(Task objective): Scan the listing below for the word "gray" and copy every line that has it.

Segment Open

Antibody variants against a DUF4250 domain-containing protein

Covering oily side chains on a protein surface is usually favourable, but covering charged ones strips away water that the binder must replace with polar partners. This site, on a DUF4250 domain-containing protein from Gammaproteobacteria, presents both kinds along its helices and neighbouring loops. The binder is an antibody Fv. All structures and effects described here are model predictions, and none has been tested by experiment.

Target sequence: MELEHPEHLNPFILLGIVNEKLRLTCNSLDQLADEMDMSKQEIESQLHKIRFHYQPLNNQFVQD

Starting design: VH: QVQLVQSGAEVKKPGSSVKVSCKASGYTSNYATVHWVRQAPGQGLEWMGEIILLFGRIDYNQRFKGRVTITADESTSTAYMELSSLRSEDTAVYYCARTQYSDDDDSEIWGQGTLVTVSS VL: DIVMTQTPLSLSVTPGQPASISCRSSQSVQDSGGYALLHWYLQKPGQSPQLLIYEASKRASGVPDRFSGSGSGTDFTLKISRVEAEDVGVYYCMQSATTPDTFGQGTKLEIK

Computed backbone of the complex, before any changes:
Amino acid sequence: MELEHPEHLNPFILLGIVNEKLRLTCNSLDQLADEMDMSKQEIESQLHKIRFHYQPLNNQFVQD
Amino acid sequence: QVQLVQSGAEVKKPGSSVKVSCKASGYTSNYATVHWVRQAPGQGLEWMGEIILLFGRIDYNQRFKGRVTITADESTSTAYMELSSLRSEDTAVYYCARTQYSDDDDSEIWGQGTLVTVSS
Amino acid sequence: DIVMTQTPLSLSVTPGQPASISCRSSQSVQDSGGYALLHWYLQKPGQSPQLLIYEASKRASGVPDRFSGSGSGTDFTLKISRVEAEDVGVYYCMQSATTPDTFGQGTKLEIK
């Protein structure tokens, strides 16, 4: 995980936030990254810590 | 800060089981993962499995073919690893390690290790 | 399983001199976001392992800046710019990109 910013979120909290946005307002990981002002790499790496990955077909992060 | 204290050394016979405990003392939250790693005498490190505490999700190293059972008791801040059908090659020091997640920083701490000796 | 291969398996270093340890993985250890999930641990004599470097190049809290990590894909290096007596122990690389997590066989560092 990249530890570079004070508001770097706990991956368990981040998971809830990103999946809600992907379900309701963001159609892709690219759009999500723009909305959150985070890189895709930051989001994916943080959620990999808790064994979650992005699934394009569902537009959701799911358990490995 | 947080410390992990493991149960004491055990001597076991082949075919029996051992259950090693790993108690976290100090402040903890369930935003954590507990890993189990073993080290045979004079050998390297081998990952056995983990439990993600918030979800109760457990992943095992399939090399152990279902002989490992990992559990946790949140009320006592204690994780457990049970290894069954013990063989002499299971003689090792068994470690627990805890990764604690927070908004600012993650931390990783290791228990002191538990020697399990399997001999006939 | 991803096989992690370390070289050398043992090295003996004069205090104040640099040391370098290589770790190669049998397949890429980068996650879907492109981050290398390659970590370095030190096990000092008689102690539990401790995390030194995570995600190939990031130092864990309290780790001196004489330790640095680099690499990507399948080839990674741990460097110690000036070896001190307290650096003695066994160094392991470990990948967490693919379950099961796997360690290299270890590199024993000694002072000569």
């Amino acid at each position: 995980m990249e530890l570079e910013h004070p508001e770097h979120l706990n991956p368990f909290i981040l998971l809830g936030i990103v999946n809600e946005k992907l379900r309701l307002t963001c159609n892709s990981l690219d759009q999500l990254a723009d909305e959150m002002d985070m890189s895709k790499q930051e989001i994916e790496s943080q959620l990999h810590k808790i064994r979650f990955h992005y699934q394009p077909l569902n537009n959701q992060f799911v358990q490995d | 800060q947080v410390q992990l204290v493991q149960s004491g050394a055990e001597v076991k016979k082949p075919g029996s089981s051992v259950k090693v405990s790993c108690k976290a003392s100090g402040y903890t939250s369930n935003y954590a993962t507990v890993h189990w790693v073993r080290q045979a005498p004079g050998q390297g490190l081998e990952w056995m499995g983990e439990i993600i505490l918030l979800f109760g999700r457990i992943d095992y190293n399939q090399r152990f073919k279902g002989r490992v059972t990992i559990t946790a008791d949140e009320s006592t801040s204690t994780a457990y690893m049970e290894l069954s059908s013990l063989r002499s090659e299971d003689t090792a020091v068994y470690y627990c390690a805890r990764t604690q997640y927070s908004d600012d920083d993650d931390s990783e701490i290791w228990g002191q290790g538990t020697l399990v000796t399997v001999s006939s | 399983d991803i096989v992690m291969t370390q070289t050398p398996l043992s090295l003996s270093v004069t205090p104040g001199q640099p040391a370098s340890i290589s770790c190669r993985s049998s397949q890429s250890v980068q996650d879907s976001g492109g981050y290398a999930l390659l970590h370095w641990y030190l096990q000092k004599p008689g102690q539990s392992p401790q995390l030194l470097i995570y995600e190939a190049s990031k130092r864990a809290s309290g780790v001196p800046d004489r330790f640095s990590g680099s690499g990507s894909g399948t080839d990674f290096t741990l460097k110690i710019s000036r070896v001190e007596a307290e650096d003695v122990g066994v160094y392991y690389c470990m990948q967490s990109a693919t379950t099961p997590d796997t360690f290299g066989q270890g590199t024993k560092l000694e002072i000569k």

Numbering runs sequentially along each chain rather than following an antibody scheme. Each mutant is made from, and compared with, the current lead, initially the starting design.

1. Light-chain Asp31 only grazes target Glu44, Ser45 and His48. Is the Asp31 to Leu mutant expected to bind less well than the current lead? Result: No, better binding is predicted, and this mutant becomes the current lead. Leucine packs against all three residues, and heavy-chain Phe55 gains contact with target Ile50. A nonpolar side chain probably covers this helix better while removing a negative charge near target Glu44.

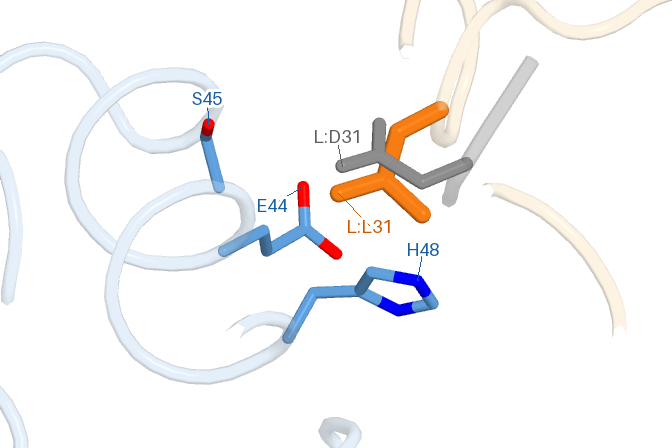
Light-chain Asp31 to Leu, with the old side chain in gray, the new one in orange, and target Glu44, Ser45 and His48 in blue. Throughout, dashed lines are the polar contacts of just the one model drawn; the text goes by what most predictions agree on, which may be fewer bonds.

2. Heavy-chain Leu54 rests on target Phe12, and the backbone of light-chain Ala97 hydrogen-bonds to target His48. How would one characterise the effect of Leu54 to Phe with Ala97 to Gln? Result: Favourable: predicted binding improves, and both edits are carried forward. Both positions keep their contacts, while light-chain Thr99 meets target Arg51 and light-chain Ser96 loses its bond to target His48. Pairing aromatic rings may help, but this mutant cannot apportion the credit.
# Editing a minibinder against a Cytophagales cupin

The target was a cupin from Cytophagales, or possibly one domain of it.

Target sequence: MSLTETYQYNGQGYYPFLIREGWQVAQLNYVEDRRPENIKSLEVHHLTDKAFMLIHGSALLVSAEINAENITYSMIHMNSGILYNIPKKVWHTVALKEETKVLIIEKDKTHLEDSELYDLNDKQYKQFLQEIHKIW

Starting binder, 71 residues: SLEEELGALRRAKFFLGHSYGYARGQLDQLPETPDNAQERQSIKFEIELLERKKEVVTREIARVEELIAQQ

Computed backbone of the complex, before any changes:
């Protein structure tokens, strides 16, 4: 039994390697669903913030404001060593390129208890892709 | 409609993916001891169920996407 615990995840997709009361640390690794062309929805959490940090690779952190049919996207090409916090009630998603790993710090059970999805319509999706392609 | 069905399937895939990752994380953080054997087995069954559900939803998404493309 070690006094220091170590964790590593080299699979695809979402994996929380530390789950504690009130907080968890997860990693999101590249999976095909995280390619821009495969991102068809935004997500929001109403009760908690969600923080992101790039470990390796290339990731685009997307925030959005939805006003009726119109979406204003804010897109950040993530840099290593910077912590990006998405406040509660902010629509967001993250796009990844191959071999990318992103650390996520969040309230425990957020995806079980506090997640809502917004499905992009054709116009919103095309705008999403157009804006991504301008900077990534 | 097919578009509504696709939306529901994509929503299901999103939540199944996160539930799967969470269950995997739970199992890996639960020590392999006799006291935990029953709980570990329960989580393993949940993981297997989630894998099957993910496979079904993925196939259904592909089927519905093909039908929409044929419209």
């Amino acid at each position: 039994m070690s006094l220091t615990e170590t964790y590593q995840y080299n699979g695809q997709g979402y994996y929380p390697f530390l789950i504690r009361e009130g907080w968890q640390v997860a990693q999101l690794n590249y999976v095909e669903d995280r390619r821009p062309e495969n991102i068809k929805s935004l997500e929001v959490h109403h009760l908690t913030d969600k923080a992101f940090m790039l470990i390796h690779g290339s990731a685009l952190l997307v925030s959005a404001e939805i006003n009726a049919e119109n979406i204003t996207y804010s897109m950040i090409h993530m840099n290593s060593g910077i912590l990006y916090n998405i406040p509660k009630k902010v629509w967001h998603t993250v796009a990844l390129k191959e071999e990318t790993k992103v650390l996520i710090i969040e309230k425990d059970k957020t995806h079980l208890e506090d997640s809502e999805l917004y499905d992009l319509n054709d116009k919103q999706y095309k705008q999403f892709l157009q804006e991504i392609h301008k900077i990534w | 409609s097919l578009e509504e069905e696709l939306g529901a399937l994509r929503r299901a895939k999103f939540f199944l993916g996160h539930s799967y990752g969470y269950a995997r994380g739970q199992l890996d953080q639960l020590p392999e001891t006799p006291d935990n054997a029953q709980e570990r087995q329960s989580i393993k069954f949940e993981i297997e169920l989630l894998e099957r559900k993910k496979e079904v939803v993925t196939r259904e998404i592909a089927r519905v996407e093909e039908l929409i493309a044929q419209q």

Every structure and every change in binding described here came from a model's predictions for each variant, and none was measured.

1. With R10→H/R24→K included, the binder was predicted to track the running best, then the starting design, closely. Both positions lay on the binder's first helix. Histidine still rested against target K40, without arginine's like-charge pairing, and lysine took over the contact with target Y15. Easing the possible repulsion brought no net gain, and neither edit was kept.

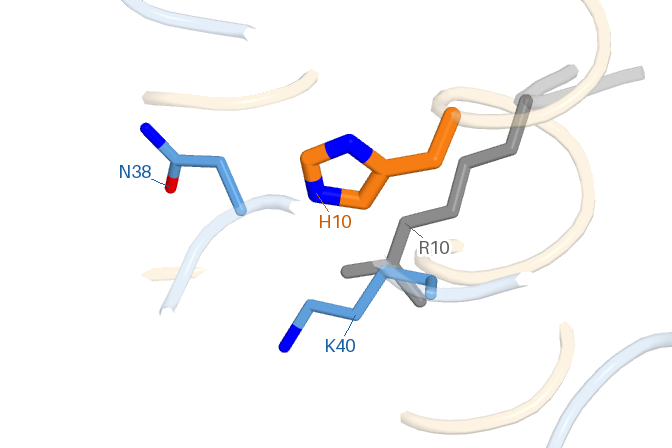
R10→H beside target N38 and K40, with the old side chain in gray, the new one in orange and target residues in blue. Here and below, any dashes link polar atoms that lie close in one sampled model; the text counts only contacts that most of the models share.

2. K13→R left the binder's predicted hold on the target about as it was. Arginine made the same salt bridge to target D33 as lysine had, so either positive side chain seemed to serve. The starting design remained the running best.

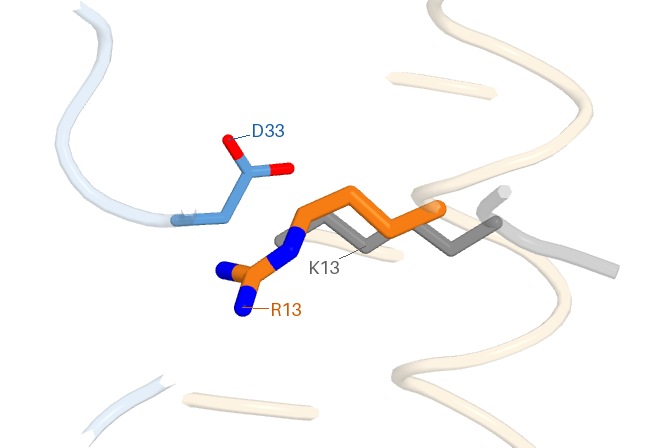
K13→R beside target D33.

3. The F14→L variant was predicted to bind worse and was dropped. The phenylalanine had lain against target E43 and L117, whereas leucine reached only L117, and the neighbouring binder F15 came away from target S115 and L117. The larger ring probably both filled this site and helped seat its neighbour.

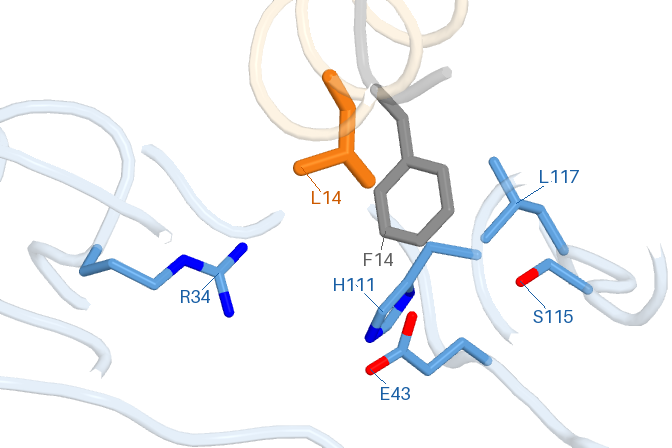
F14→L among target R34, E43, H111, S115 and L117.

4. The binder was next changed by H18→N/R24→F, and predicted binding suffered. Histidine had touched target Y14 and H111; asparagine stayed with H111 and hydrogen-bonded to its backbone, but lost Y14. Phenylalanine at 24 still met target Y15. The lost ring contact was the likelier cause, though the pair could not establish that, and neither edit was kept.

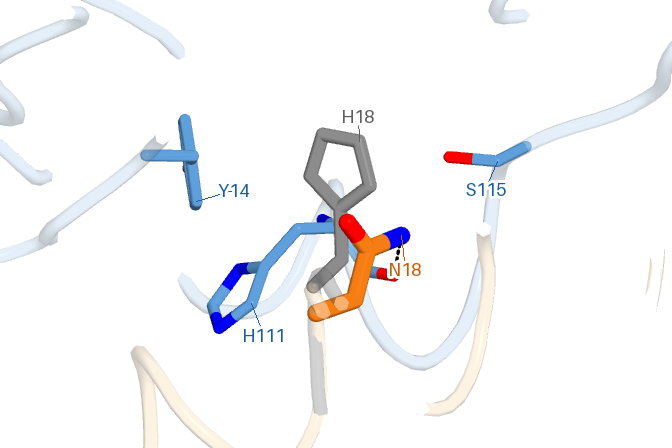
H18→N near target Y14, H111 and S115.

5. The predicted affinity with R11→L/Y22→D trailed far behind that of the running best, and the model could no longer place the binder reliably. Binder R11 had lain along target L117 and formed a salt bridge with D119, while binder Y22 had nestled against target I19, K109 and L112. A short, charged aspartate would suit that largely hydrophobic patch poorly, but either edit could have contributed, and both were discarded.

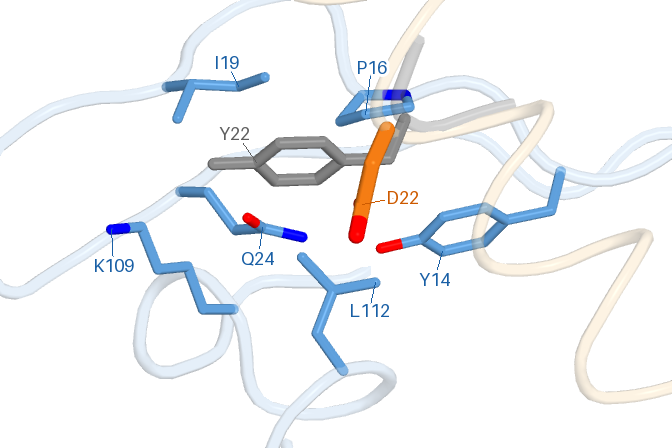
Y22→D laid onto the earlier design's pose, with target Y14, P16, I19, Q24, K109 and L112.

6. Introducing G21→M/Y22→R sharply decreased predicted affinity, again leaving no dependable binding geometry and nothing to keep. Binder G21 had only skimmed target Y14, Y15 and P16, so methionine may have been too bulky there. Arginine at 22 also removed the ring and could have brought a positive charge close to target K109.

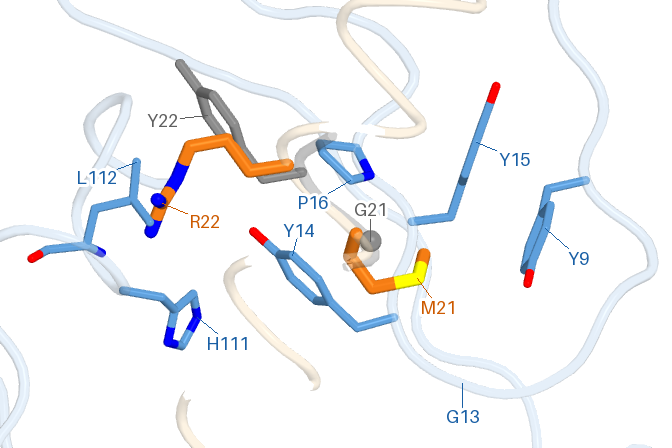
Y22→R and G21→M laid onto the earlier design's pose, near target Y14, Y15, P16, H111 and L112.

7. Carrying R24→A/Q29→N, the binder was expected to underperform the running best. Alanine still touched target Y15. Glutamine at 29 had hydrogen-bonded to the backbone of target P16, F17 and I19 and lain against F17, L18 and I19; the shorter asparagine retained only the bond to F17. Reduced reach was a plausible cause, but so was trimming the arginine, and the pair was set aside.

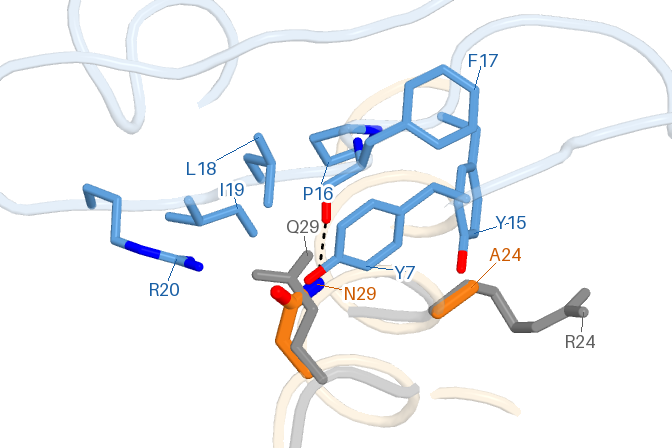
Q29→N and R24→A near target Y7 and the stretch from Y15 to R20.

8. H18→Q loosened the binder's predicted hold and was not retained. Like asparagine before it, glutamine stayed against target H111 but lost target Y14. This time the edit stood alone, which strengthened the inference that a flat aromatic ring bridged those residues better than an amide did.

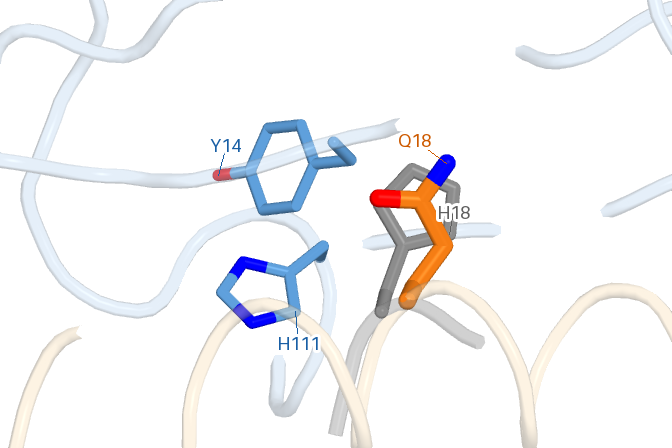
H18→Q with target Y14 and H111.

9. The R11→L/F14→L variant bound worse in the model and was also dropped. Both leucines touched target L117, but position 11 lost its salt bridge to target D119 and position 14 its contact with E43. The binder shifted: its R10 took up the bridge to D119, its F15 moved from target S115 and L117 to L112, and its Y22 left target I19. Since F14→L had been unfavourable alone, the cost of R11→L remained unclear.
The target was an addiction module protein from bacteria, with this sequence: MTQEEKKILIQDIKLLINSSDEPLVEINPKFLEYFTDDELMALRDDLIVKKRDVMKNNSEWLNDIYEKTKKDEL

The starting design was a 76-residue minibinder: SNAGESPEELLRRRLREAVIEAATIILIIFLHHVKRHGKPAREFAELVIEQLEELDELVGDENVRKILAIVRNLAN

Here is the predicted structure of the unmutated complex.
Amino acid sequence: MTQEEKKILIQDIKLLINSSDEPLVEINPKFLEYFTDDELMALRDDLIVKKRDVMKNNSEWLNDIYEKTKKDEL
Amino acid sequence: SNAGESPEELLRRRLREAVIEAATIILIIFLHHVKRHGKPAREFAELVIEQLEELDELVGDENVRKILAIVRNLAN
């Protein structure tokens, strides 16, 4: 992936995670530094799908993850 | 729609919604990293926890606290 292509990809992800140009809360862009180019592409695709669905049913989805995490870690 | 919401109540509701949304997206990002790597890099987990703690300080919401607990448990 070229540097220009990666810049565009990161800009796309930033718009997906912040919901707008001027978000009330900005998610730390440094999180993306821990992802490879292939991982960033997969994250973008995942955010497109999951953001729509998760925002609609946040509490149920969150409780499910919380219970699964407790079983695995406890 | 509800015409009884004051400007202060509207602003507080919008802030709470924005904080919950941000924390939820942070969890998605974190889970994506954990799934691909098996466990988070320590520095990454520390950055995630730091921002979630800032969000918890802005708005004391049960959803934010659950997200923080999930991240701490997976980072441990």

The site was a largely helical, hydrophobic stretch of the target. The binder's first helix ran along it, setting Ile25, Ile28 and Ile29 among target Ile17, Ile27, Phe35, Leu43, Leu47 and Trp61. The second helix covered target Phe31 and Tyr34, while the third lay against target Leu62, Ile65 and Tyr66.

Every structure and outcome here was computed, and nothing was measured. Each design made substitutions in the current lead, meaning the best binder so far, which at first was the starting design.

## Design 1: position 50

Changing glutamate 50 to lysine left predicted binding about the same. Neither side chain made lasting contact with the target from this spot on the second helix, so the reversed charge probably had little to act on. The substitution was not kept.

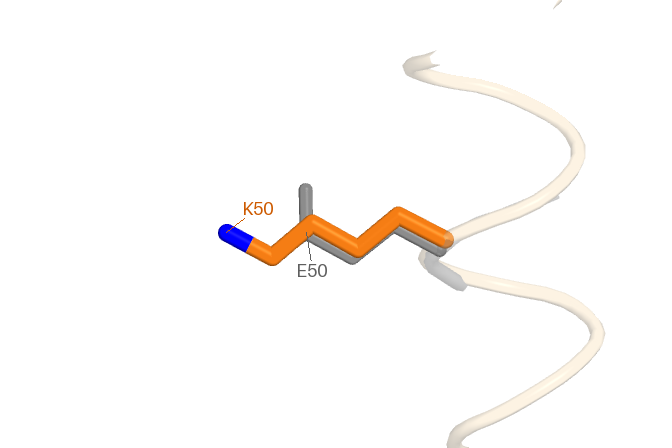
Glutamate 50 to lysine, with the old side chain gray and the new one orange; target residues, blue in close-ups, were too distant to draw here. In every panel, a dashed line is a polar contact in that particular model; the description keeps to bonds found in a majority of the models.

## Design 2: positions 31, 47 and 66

Segment Closed

(Answer section):
Light-chain Asp31 to Leu, with the old side chain in gray, the new one in orange, and target Glu44, Ser45 and His48 in blue. Throughout, dashed lines are the polar contacts of just the one model drawn; the text goes by what most predictions agree on, which may be fewer bonds.
R10→H beside target N38 and K40, with the old side chain in gray, the new one in orange and target residues in blue. Here and below, any dashes link polar atoms that lie close in one sampled model; the text counts only contacts that most of the models share.
Glutamate 50 to lysine, with the old side chain gray and the new one orange; target residues, blue in close-ups, were too distant to draw here. In every panel, a dashed line is a polar contact in that particular model; the description keeps to bonds found in a majority of the models.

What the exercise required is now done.